SUPPLIED INFORMATION>
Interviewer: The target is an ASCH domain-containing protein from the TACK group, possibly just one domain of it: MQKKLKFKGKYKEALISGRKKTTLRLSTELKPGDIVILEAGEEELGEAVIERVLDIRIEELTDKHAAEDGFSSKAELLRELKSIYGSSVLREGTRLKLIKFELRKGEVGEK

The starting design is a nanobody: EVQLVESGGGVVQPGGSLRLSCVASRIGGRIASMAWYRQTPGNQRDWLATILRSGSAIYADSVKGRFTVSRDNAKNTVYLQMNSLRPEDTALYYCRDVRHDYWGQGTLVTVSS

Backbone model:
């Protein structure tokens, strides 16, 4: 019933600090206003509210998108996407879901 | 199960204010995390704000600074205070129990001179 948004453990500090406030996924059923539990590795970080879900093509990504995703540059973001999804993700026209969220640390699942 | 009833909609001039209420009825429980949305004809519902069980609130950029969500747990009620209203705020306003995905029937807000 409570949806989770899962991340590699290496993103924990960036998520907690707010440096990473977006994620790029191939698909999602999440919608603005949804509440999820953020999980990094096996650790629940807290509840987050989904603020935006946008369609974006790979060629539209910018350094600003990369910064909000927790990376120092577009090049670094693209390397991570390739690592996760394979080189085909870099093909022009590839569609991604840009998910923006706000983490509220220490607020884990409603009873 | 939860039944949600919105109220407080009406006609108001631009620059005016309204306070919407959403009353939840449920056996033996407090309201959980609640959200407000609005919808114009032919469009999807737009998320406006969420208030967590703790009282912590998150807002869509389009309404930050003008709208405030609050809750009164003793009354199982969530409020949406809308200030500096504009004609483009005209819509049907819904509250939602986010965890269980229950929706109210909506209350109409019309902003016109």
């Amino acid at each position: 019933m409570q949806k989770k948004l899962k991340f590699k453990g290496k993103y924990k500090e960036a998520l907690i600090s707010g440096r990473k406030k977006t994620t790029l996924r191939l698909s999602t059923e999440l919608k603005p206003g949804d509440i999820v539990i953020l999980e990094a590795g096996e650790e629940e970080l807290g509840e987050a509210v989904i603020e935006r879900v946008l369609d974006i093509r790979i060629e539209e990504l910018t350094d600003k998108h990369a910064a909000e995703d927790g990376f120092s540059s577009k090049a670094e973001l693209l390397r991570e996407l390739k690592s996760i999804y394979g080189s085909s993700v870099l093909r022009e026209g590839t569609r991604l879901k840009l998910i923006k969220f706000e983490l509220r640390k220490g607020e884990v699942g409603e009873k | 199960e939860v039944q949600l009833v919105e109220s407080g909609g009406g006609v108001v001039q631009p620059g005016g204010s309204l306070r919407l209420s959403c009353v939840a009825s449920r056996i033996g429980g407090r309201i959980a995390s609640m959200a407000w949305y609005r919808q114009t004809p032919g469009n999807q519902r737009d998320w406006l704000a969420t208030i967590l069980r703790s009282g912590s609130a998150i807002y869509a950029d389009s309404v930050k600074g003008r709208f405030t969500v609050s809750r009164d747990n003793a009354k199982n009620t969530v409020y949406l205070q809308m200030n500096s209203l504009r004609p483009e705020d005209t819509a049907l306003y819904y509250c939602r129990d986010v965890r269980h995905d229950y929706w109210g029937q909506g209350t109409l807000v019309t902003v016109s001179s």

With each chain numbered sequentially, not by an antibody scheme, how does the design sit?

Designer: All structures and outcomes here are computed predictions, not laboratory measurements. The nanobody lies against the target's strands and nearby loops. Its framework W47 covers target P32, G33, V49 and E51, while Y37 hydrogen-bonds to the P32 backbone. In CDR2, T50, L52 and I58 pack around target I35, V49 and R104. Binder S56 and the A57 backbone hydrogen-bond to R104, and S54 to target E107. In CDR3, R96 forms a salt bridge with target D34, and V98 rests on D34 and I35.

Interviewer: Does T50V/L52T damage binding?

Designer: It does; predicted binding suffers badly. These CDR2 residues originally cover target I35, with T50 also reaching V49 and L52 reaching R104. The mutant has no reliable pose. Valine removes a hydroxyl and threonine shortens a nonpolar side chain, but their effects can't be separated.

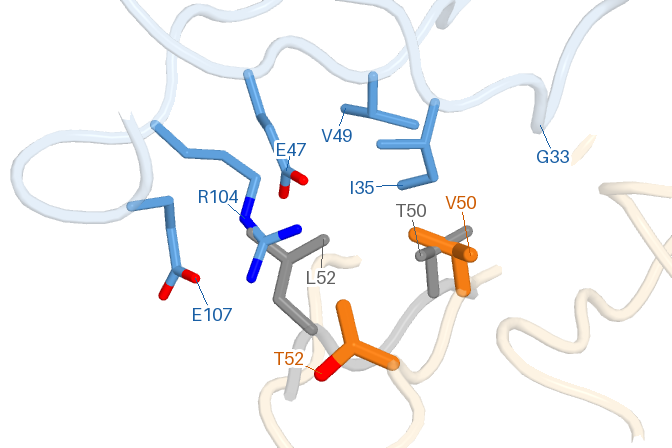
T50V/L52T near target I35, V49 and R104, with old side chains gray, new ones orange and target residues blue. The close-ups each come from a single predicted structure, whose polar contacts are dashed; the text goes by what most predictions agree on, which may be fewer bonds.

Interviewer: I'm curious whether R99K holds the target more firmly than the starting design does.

REQUIREMENT> Please provide a faithful transcription of all the data, pictures excluded.

ANSWER BELOW>
Interviewer: The target is an ASCH domain-containing protein from the TACK group, possibly just one domain of it: MQKKLKFKGKYKEALISGRKKTTLRLSTELKPGDIVILEAGEEELGEAVIERVLDIRIEELTDKHAAEDGFSSKAELLRELKSIYGSSVLREGTRLKLIKFELRKGEVGEK

The starting design is a nanobody: EVQLVESGGGVVQPGGSLRLSCVASRIGGRIASMAWYRQTPGNQRDWLATILRSGSAIYADSVKGRFTVSRDNAKNTVYLQMNSLRPEDTALYYCRDVRHDYWGQGTLVTVSS

Backbone model:
């Protein structure tokens, strides 16, 4: 019933600090206003509210998108996407879901 | 199960204010995390704000600074205070129990001179 948004453990500090406030996924059923539990590795970080879900093509990504995703540059973001999804993700026209969220640390699942 | 009833909609001039209420009825429980949305004809519902069980609130950029969500747990009620209203705020306003995905029937807000 409570949806989770899962991340590699290496993103924990960036998520907690707010440096990473977006994620790029191939698909999602999440919608603005949804509440999820953020999980990094096996650790629940807290509840987050989904603020935006946008369609974006790979060629539209910018350094600003990369910064909000927790990376120092577009090049670094693209390397991570390739690592996760394979080189085909870099093909022009590839569609991604840009998910923006706000983490509220220490607020884990409603009873 | 939860039944949600919105109220407080009406006609108001631009620059005016309204306070919407959403009353939840449920056996033996407090309201959980609640959200407000609005919808114009032919469009999807737009998320406006969420208030967590703790009282912590998150807002869509389009309404930050003008709208405030609050809750009164003793009354199982969530409020949406809308200030500096504009004609483009005209819509049907819904509250939602986010965890269980229950929706109210909506209350109409019309902003016109």
């Amino acid at each position: 019933m409570q949806k989770k948004l899962k991340f590699k453990g290496k993103y924990k500090e960036a998520l907690i600090s707010g440096r990473k406030k977006t994620t790029l996924r191939l698909s999602t059923e999440l919608k603005p206003g949804d509440i999820v539990i953020l999980e990094a590795g096996e650790e629940e970080l807290g509840e987050a509210v989904i603020e935006r879900v946008l369609d974006i093509r790979i060629e539209e990504l910018t350094d600003k998108h990369a910064a909000e995703d927790g990376f120092s540059s577009k090049a670094e973001l693209l390397r991570e996407l390739k690592s996760i999804y394979g080189s085909s993700v870099l093909r022009e026209g590839t569609r991604l879901k840009l998910i923006k969220f706000e983490l509220r640390k220490g607020e884990v699942g409603e009873k | 199960e939860v039944q949600l009833v919105e109220s407080g909609g009406g006609v108001v001039q631009p620059g005016g204010s309204l306070r919407l209420s959403c009353v939840a009825s449920r056996i033996g429980g407090r309201i959980a995390s609640m959200a407000w949305y609005r919808q114009t004809p032919g469009n999807q519902r737009d998320w406006l704000a969420t208030i967590l069980r703790s009282g912590s609130a998150i807002y869509a950029d389009s309404v930050k600074g003008r709208f405030t969500v609050s809750r009164d747990n003793a009354k199982n009620t969530v409020y949406l205070q809308m200030n500096s209203l504009r004609p483009e705020d005209t819509a049907l306003y819904y509250c939602r129990d986010v965890r269980h995905d229950y929706w109210g029937q909506g209350t109409l807000v019309t902003v016109s001179s």

With each chain numbered sequentially, not by an antibody scheme, how does the design sit?

Designer: All structures and outcomes here are computed predictions, not laboratory measurements. The nanobody lies against the target's strands and nearby loops. Its framework W47 covers target P32, G33, V49 and E51, while Y37 hydrogen-bonds to the P32 backbone. In CDR2, T50, L52 and I58 pack around target I35, V49 and R104. Binder S56 and the A57 backbone hydrogen-bond to R104, and S54 to target E107. In CDR3, R96 forms a salt bridge with target D34, and V98 rests on D34 and I35.

Interviewer: Does T50V/L52T damage binding?

Designer: It does; predicted binding suffers badly. These CDR2 residues originally cover target I35, with T50 also reaching V49 and L52 reaching R104. The mutant has no reliable pose. Valine removes a hydroxyl and threonine shortens a nonpolar side chain, but their effects can't be separated.

T50V/L52T near target I35, V49 and R104, with old side chains gray, new ones orange and target residues blue. The close-ups each come from a single predicted structure, whose polar contacts are dashed; the text goes by what most predictions agree on, which may be fewer bonds.

Interviewer: I'm curious whether R99K holds the target more firmly than the starting design does.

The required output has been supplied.